Directions – What you return should be the full listing, word for word, without a single image.
==== Record extracts
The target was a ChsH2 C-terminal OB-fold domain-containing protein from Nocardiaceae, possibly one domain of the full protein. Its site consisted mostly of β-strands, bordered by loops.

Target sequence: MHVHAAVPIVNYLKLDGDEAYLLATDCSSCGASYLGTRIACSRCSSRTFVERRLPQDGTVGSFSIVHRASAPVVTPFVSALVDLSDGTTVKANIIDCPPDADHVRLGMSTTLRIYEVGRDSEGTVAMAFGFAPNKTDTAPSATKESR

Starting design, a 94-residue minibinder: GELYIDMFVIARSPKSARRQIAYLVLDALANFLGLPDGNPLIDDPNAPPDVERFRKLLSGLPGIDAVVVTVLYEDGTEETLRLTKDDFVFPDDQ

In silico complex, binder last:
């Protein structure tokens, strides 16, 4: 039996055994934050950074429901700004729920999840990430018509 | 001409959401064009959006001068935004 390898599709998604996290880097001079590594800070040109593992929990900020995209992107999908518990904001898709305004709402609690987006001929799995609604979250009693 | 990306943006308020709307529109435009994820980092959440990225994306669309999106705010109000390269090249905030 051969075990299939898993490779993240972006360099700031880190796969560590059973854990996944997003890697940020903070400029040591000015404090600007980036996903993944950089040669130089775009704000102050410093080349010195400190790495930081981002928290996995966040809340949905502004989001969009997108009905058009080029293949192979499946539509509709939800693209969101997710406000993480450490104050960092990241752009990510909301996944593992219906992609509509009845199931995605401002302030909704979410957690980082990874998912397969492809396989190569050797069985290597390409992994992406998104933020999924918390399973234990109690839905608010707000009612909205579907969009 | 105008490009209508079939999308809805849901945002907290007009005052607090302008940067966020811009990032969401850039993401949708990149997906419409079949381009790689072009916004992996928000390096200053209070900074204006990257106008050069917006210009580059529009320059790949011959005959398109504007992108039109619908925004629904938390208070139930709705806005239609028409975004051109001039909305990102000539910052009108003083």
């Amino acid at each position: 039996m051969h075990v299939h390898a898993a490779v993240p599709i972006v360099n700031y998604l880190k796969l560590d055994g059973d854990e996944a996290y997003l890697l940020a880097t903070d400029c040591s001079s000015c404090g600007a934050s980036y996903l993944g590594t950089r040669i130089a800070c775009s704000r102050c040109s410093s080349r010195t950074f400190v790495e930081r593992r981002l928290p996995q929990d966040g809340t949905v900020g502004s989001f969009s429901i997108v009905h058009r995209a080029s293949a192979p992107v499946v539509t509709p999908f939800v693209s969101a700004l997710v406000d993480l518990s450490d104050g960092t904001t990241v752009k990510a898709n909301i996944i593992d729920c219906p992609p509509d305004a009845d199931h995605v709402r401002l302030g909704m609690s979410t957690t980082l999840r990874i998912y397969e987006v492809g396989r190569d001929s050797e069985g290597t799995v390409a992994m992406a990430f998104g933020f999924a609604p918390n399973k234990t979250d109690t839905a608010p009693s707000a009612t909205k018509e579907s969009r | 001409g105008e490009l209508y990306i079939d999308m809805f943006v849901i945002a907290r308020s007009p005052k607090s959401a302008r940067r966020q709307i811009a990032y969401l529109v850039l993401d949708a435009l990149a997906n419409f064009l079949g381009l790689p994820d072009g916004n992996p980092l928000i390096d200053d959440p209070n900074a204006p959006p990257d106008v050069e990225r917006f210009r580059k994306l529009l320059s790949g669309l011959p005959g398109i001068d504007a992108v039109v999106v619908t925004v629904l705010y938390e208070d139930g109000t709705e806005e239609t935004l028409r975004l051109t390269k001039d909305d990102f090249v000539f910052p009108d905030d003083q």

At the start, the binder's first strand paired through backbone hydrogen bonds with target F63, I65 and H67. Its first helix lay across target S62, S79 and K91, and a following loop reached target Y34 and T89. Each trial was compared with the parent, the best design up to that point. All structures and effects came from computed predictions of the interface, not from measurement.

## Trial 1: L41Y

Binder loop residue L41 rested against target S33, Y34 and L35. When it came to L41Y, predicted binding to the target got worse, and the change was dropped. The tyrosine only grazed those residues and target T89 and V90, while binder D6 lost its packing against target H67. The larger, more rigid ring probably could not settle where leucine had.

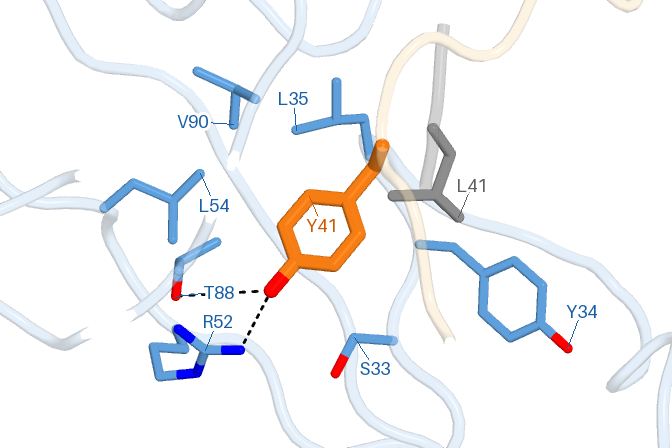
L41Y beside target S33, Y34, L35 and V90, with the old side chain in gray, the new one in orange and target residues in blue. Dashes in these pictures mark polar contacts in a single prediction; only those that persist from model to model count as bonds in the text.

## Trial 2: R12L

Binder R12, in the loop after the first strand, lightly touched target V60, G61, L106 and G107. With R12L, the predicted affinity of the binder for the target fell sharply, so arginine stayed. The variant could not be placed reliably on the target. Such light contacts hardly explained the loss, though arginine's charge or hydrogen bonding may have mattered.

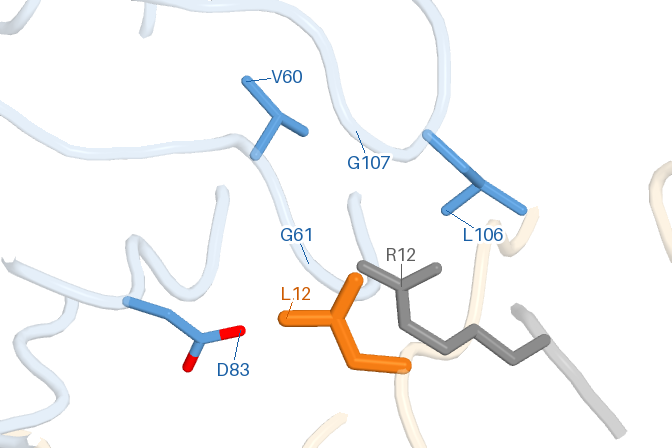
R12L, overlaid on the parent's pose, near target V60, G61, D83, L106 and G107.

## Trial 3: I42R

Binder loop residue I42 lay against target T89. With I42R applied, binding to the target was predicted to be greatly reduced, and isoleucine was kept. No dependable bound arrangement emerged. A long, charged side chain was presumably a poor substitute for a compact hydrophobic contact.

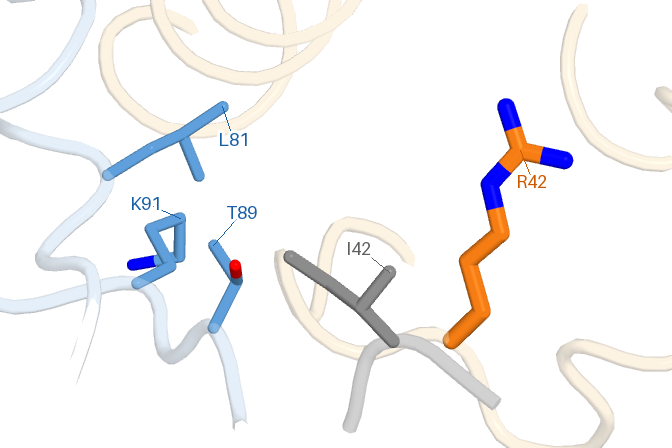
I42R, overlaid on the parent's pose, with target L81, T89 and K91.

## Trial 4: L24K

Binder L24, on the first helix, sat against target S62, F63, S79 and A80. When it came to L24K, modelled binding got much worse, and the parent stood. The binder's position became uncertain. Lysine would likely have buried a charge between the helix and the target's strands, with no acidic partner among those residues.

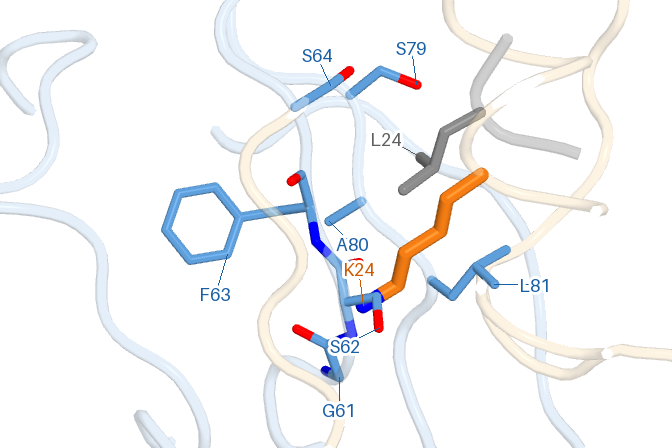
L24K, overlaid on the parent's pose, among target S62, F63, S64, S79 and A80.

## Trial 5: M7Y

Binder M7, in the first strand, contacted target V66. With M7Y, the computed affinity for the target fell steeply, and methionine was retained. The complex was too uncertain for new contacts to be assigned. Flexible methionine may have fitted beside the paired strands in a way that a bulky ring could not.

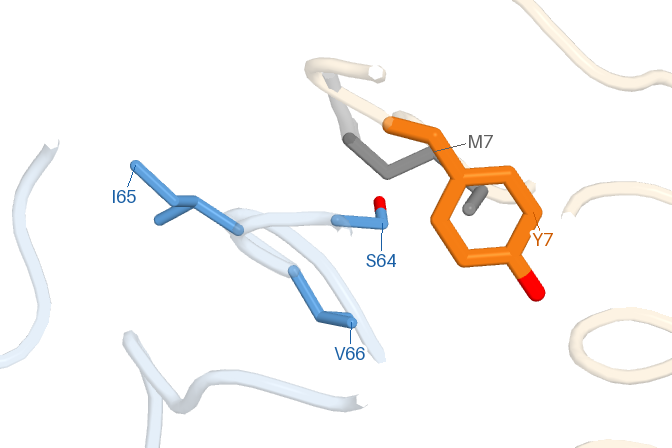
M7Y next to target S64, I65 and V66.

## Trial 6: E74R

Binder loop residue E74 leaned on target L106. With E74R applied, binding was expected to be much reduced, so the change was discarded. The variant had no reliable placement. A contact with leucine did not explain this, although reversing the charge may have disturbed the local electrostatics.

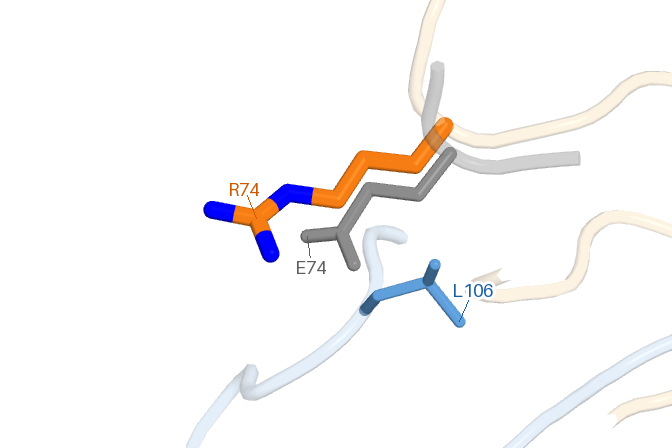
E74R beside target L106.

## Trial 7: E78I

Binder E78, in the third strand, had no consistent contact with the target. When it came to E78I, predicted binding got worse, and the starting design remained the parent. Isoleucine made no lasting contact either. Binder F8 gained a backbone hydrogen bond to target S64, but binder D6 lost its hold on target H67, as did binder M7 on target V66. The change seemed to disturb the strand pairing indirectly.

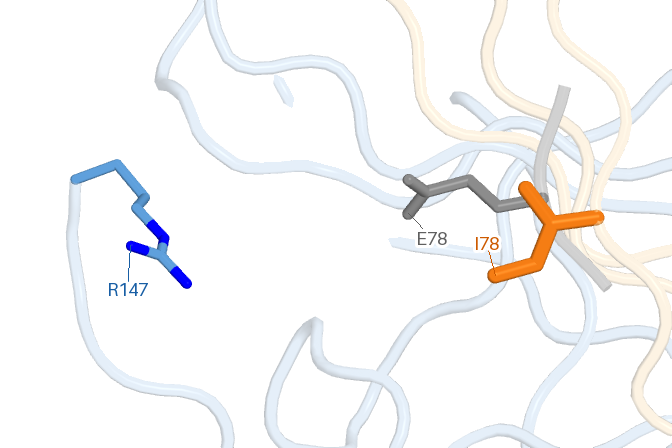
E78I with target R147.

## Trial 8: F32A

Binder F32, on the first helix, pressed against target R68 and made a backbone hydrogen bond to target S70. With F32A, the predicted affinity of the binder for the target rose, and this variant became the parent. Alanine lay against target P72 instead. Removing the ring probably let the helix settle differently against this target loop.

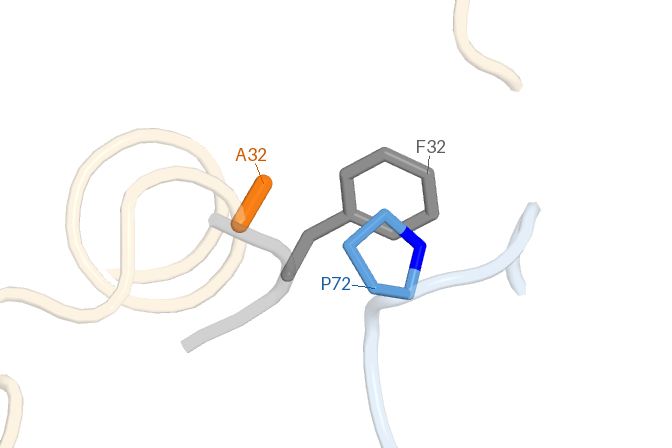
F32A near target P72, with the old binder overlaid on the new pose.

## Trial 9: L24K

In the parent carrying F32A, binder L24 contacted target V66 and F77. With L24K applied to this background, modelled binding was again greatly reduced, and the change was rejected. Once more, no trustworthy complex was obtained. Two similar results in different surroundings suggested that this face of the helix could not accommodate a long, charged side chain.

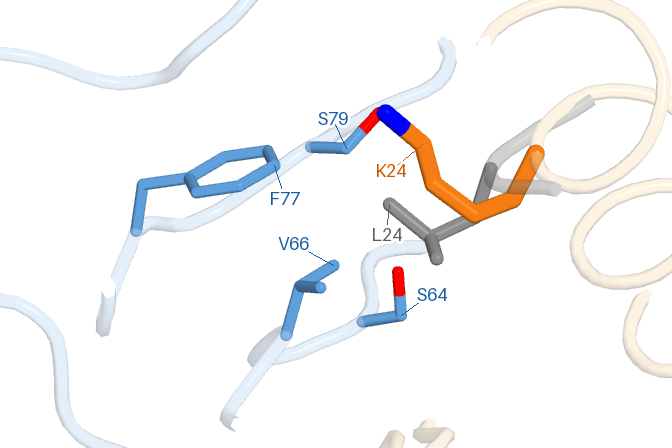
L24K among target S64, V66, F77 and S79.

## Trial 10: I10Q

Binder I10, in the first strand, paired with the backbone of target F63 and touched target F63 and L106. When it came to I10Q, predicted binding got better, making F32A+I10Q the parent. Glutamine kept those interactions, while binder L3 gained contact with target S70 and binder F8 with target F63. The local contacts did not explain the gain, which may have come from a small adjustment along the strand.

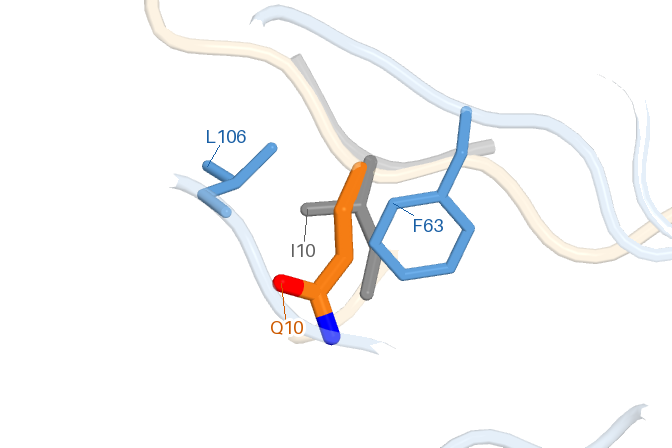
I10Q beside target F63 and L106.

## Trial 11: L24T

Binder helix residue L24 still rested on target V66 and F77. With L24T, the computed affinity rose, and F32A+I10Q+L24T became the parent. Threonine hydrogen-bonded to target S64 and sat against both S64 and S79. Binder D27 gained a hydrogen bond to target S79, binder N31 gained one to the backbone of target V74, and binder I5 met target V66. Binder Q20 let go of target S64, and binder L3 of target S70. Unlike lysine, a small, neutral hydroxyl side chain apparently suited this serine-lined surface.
========
Exercise solution –
The target was a ChsH2 C-terminal OB-fold domain-containing protein from Nocardiaceae, possibly one domain of the full protein. Its site consisted mostly of β-strands, bordered by loops.

Target sequence: MHVHAAVPIVNYLKLDGDEAYLLATDCSSCGASYLGTRIACSRCSSRTFVERRLPQDGTVGSFSIVHRASAPVVTPFVSALVDLSDGTTVKANIIDCPPDADHVRLGMSTTLRIYEVGRDSEGTVAMAFGFAPNKTDTAPSATKESR

Starting design, a 94-residue minibinder: GELYIDMFVIARSPKSARRQIAYLVLDALANFLGLPDGNPLIDDPNAPPDVERFRKLLSGLPGIDAVVVTVLYEDGTEETLRLTKDDFVFPDDQ

In silico complex, binder last:
């Protein structure tokens, strides 16, 4: 039996055994934050950074429901700004729920999840990430018509 | 001409959401064009959006001068935004 390898599709998604996290880097001079590594800070040109593992929990900020995209992107999908518990904001898709305004709402609690987006001929799995609604979250009693 | 990306943006308020709307529109435009994820980092959440990225994306669309999106705010109000390269090249905030 051969075990299939898993490779993240972006360099700031880190796969560590059973854990996944997003890697940020903070400029040591000015404090600007980036996903993944950089040669130089775009704000102050410093080349010195400190790495930081981002928290996995966040809340949905502004989001969009997108009905058009080029293949192979499946539509509709939800693209969101997710406000993480450490104050960092990241752009990510909301996944593992219906992609509509009845199931995605401002302030909704979410957690980082990874998912397969492809396989190569050797069985290597390409992994992406998104933020999924918390399973234990109690839905608010707000009612909205579907969009 | 105008490009209508079939999308809805849901945002907290007009005052607090302008940067966020811009990032969401850039993401949708990149997906419409079949381009790689072009916004992996928000390096200053209070900074204006990257106008050069917006210009580059529009320059790949011959005959398109504007992108039109619908925004629904938390208070139930709705806005239609028409975004051109001039909305990102000539910052009108003083």
């Amino acid at each position: 039996m051969h075990v299939h390898a898993a490779v993240p599709i972006v360099n700031y998604l880190k796969l560590d055994g059973d854990e996944a996290y997003l890697l940020a880097t903070d400029c040591s001079s000015c404090g600007a934050s980036y996903l993944g590594t950089r040669i130089a800070c775009s704000r102050c040109s410093s080349r010195t950074f400190v790495e930081r593992r981002l928290p996995q929990d966040g809340t949905v900020g502004s989001f969009s429901i997108v009905h058009r995209a080029s293949a192979p992107v499946v539509t509709p999908f939800v693209s969101a700004l997710v406000d993480l518990s450490d104050g960092t904001t990241v752009k990510a898709n909301i996944i593992d729920c219906p992609p509509d305004a009845d199931h995605v709402r401002l302030g909704m609690s979410t957690t980082l999840r990874i998912y397969e987006v492809g396989r190569d001929s050797e069985g290597t799995v390409a992994m992406a990430f998104g933020f999924a609604p918390n399973k234990t979250d109690t839905a608010p009693s707000a009612t909205k018509e579907s969009r | 001409g105008e490009l209508y990306i079939d999308m809805f943006v849901i945002a907290r308020s007009p005052k607090s959401a302008r940067r966020q709307i811009a990032y969401l529109v850039l993401d949708a435009l990149a997906n419409f064009l079949g381009l790689p994820d072009g916004n992996p980092l928000i390096d200053d959440p209070n900074a204006p959006p990257d106008v050069e990225r917006f210009r580059k994306l529009l320059s790949g669309l011959p005959g398109i001068d504007a992108v039109v999106v619908t925004v629904l705010y938390e208070d139930g109000t709705e806005e239609t935004l028409r975004l051109t390269k001039d909305d990102f090249v000539f910052p009108d905030d003083q």

At the start, the binder's first strand paired through backbone hydrogen bonds with target F63, I65 and H67. Its first helix lay across target S62, S79 and K91, and a following loop reached target Y34 and T89. Each trial was compared with the parent, the best design up to that point. All structures and effects came from computed predictions of the interface, not from measurement.

## Trial 1: L41Y

Binder loop residue L41 rested against target S33, Y34 and L35. When it came to L41Y, predicted binding to the target got worse, and the change was dropped. The tyrosine only grazed those residues and target T89 and V90, while binder D6 lost its packing against target H67. The larger, more rigid ring probably could not settle where leucine had.

L41Y beside target S33, Y34, L35 and V90, with the old side chain in gray, the new one in orange and target residues in blue. Dashes in these pictures mark polar contacts in a single prediction; only those that persist from model to model count as bonds in the text.

## Trial 2: R12L

Binder R12, in the loop after the first strand, lightly touched target V60, G61, L106 and G107. With R12L, the predicted affinity of the binder for the target fell sharply, so arginine stayed. The variant could not be placed reliably on the target. Such light contacts hardly explained the loss, though arginine's charge or hydrogen bonding may have mattered.

R12L, overlaid on the parent's pose, near target V60, G61, D83, L106 and G107.

## Trial 3: I42R

Binder loop residue I42 lay against target T89. With I42R applied, binding to the target was predicted to be greatly reduced, and isoleucine was kept. No dependable bound arrangement emerged. A long, charged side chain was presumably a poor substitute for a compact hydrophobic contact.

I42R, overlaid on the parent's pose, with target L81, T89 and K91.

## Trial 4: L24K

Binder L24, on the first helix, sat against target S62, F63, S79 and A80. When it came to L24K, modelled binding got much worse, and the parent stood. The binder's position became uncertain. Lysine would likely have buried a charge between the helix and the target's strands, with no acidic partner among those residues.

L24K, overlaid on the parent's pose, among target S62, F63, S64, S79 and A80.

## Trial 5: M7Y

Binder M7, in the first strand, contacted target V66. With M7Y, the computed affinity for the target fell steeply, and methionine was retained. The complex was too uncertain for new contacts to be assigned. Flexible methionine may have fitted beside the paired strands in a way that a bulky ring could not.

M7Y next to target S64, I65 and V66.

## Trial 6: E74R

Binder loop residue E74 leaned on target L106. With E74R applied, binding was expected to be much reduced, so the change was discarded. The variant had no reliable placement. A contact with leucine did not explain this, although reversing the charge may have disturbed the local electrostatics.

E74R beside target L106.

## Trial 7: E78I

Binder E78, in the third strand, had no consistent contact with the target. When it came to E78I, predicted binding got worse, and the starting design remained the parent. Isoleucine made no lasting contact either. Binder F8 gained a backbone hydrogen bond to target S64, but binder D6 lost its hold on target H67, as did binder M7 on target V66. The change seemed to disturb the strand pairing indirectly.

E78I with target R147.

## Trial 8: F32A

Binder F32, on the first helix, pressed against target R68 and made a backbone hydrogen bond to target S70. With F32A, the predicted affinity of the binder for the target rose, and this variant became the parent. Alanine lay against target P72 instead. Removing the ring probably let the helix settle differently against this target loop.

F32A near target P72, with the old binder overlaid on the new pose.

## Trial 9: L24K

In the parent carrying F32A, binder L24 contacted target V66 and F77. With L24K applied to this background, modelled binding was again greatly reduced, and the change was rejected. Once more, no trustworthy complex was obtained. Two similar results in different surroundings suggested that this face of the helix could not accommodate a long, charged side chain.

L24K among target S64, V66, F77 and S79.

## Trial 10: I10Q

Binder I10, in the first strand, paired with the backbone of target F63 and touched target F63 and L106. When it came to I10Q, predicted binding got better, making F32A+I10Q the parent. Glutamine kept those interactions, while binder L3 gained contact with target S70 and binder F8 with target F63. The local contacts did not explain the gain, which may have come from a small adjustment along the strand.

I10Q beside target F63 and L106.

## Trial 11: L24T

Binder helix residue L24 still rested on target V66 and F77. With L24T, the computed affinity rose, and F32A+I10Q+L24T became the parent. Threonine hydrogen-bonded to target S64 and sat against both S64 and S79. Binder D27 gained a hydrogen bond to target S79, binder N31 gained one to the backbone of target V74, and binder I5 met target V66. Binder Q20 let go of target S64, and binder L3 of target S70. Unlike lysine, a small, neutral hydroxyl side chain apparently suited this serine-lined surface.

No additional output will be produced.